◆ WORK ITEM
Given the listing that follows, report all lines in which the string "nanobody" occurs.

◆ INFORMATION
>>>
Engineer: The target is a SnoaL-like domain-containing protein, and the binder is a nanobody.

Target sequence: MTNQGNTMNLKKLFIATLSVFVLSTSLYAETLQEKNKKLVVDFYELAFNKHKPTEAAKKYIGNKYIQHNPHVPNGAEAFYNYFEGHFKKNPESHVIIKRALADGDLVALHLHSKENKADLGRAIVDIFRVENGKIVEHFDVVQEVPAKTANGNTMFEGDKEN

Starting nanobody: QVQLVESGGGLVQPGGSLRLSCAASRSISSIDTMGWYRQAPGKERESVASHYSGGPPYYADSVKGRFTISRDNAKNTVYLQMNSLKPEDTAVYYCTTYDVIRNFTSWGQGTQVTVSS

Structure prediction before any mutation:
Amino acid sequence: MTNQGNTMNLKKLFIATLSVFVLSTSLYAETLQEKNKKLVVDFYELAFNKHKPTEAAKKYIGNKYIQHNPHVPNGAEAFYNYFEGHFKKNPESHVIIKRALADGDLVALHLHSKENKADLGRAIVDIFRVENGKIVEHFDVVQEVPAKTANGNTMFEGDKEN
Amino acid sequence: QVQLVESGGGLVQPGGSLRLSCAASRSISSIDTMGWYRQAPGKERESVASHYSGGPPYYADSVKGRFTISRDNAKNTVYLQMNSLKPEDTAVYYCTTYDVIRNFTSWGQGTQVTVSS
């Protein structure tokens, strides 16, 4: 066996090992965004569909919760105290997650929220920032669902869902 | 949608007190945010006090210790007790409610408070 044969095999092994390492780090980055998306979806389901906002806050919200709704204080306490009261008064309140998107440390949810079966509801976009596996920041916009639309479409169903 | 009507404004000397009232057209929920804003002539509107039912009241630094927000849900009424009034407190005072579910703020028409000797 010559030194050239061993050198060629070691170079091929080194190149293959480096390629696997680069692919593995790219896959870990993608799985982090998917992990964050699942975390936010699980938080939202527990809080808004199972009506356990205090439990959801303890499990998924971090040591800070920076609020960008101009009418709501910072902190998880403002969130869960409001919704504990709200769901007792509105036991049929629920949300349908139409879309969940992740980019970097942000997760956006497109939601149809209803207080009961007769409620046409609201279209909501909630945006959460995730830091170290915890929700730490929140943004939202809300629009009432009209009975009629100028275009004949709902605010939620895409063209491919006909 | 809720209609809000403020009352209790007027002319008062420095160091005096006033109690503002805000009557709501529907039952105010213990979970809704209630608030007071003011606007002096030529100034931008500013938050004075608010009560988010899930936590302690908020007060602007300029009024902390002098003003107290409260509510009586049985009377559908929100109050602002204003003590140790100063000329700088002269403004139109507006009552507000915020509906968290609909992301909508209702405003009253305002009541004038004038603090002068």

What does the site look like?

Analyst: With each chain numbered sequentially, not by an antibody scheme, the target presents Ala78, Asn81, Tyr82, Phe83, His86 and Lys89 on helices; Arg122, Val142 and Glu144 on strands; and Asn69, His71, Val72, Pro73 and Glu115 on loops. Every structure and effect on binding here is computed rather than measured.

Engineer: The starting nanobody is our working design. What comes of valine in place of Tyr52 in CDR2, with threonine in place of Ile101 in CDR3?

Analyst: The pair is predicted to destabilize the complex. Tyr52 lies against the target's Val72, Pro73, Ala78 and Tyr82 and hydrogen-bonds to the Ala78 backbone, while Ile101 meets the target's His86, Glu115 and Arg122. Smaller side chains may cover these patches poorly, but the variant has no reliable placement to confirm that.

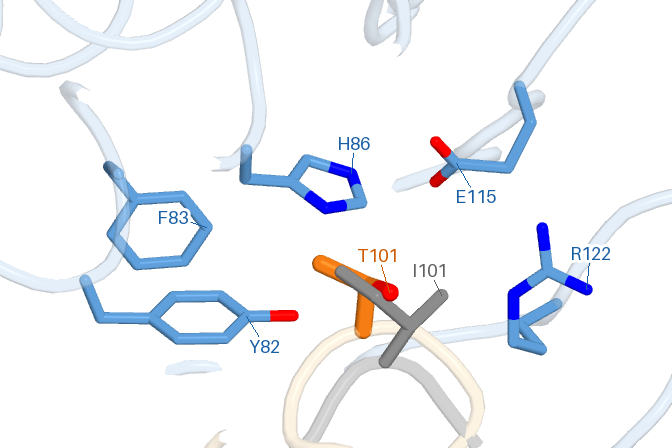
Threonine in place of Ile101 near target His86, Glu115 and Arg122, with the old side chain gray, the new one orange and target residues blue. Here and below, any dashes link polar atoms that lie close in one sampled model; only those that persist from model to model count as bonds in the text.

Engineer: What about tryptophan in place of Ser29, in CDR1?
<<<
◆ SOLUTION TO THIS EXERCISE
Engineer: The target is a SnoaL-like domain-containing protein, and the binder is a nanobody.
Starting nanobody: QVQLVESGGGLVQPGGSLRLSCAASRSISSIDTMGWYRQAPGKERESVASHYSGGPPYYADSVKGRFTISRDNAKNTVYLQMNSLKPEDTAVYYCTTYDVIRNFTSWGQGTQVTVSS
Engineer: The starting nanobody is our working design. What comes of valine in place of Tyr52 in CDR2, with threonine in place of Ile101 in CDR3?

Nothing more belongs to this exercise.